With the approach of winter an antediluvian rival is introduced upon the scene, in the shape of the well-known two-humped camel, which is then shaggy, dignified, and in really grand form. Intolerant of heat, but impervious to cold, the camels, after passing the summer on the grass-lands of the Mongolian plateau, are brought down in droves to the great fair held on a large open space outside the Northern Wall. The coming of the camels with their bronzed and heavily booted riders is like a whiff of the free air of the desert. The Pekingese use this patient but surly beast of burden chiefly for carrying coal from the mines in the Western Hills to the city; but immense numbers are employed in transporting tea from the navigable limit of the Peiho to Siberia and Russia, not entering Peking city at all.
A roomy encampment between the British and Russian Legations is allotted to the Mongols, and serves as a market-place where the products of the desert are exchanged for the utensils and gewgaws of civilisation. The staple of the Mongol trade is frozen meat—mutton, venison, furred and feathered game; and without refrigerator or other appliance the carcasses remain fresh in their skins till the end of the three winter months. These simple-minded herdsmen, chaffering with shrewd Chinese hucksters, or sitting, where they seem to have been born, between the high humps of their slow-moving beasts, form picturesque groups in the imperial city, the more interesting that their appearance is pathetically suggestive of an order which is passing away. The Grand Khan, dispensing favours to his loyal tributaries, has come ominously near to being a mere tradition. These very sheepskin-coated camel-drivers are the only buffer remaining between the receding empire and the advancing tide of foreign encroachment from the north.

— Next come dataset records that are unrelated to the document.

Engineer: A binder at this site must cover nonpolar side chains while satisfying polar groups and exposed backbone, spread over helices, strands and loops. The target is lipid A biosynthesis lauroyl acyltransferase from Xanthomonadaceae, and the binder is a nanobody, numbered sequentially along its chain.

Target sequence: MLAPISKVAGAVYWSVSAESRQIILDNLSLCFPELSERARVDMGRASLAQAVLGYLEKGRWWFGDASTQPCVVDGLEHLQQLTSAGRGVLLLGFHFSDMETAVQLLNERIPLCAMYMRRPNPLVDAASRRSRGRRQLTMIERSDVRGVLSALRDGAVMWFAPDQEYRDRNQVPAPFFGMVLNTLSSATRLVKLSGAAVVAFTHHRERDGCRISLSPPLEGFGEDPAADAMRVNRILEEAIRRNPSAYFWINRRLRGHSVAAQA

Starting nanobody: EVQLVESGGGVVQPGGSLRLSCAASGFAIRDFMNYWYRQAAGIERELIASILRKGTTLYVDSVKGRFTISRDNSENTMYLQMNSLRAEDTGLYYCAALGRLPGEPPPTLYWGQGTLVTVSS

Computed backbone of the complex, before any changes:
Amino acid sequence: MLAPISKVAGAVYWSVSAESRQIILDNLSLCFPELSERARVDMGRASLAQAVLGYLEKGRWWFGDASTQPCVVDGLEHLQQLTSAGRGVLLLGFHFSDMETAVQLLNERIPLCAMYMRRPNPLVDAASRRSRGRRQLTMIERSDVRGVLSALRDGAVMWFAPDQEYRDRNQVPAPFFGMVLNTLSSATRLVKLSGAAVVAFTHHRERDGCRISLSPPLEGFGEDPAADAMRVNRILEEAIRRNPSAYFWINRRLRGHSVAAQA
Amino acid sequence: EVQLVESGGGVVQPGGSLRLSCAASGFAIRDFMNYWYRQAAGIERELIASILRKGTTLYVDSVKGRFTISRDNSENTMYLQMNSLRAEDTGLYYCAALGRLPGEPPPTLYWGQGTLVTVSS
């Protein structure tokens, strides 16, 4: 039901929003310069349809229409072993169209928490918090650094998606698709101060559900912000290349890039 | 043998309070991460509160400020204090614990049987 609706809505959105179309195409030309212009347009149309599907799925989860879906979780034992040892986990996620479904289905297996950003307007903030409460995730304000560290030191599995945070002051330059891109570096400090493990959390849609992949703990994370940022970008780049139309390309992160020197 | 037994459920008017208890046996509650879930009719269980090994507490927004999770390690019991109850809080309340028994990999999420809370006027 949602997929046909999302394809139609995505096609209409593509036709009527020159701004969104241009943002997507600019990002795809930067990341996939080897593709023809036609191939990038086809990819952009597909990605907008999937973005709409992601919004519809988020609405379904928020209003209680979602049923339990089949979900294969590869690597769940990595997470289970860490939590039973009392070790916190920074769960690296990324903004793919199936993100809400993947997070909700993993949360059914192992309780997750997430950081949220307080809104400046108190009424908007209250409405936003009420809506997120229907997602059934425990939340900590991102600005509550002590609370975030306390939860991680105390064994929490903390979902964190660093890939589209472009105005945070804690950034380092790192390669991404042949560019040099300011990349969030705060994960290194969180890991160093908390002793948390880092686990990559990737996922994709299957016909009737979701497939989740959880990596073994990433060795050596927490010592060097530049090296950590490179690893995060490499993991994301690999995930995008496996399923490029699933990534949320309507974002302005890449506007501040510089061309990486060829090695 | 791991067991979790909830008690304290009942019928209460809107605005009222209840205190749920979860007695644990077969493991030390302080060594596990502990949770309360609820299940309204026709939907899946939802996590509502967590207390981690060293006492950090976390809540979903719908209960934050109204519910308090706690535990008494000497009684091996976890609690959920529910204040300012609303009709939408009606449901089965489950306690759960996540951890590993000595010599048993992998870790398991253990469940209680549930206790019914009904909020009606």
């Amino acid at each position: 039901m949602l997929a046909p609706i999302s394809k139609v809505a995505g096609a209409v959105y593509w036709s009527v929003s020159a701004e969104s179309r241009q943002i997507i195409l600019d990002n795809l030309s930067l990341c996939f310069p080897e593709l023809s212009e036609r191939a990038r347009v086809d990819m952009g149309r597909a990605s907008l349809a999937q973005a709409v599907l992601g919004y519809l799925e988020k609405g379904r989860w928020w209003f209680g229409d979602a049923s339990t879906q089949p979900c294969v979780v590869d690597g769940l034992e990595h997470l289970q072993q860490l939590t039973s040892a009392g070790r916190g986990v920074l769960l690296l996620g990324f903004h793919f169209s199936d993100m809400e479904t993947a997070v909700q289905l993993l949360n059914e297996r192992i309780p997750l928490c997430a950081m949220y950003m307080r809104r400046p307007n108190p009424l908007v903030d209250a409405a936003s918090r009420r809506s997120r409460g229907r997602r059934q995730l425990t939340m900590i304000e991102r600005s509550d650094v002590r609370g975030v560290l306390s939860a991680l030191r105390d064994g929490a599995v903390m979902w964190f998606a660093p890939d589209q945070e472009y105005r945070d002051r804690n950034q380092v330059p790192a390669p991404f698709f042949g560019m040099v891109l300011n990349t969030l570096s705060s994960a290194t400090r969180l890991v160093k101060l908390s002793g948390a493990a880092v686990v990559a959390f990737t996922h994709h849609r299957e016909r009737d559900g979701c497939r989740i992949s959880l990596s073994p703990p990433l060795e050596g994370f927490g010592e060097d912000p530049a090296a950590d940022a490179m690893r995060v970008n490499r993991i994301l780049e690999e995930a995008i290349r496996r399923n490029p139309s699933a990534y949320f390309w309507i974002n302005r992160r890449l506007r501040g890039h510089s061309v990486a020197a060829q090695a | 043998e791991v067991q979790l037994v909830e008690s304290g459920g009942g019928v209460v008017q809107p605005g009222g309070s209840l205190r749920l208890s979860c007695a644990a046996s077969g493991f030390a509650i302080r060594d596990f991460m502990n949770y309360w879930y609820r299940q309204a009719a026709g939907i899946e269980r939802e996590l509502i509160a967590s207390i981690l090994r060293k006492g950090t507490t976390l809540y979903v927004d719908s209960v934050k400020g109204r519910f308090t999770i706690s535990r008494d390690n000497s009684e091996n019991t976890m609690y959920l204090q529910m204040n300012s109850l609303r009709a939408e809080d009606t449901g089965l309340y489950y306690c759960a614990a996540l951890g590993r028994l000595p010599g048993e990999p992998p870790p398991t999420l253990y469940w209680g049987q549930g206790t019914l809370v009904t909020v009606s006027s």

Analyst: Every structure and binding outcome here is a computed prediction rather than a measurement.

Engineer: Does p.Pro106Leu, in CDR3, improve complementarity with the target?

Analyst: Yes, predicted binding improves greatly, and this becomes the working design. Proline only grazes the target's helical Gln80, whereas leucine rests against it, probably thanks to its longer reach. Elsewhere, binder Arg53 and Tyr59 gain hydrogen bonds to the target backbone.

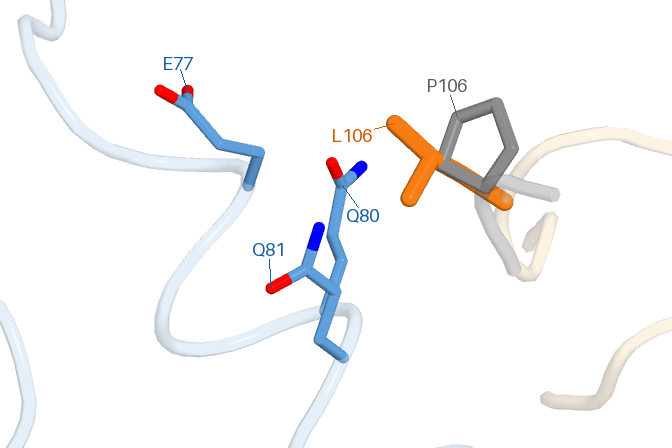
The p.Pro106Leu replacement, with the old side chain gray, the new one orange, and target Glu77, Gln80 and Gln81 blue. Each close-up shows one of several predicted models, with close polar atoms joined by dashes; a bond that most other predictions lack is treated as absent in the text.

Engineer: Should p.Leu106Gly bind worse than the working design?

Other evidences of that imperial grandeur which lent some justification to the title "Middle Kingdom" were still occasionally to be met with. Though Siam, and even Burma, had fallen indefinitely into arrears, dust-begrimed embassies from Korea or Nepaul, with their trains of pack-mules bearing tribute and merchandise (duty free for the benefit of the officials), might still be seen defiling through the massive gates of the city, preserving to our day a living picture of the Asiatic mission of the antique type. For what were they but interesting survivals, shadows of departed greatness?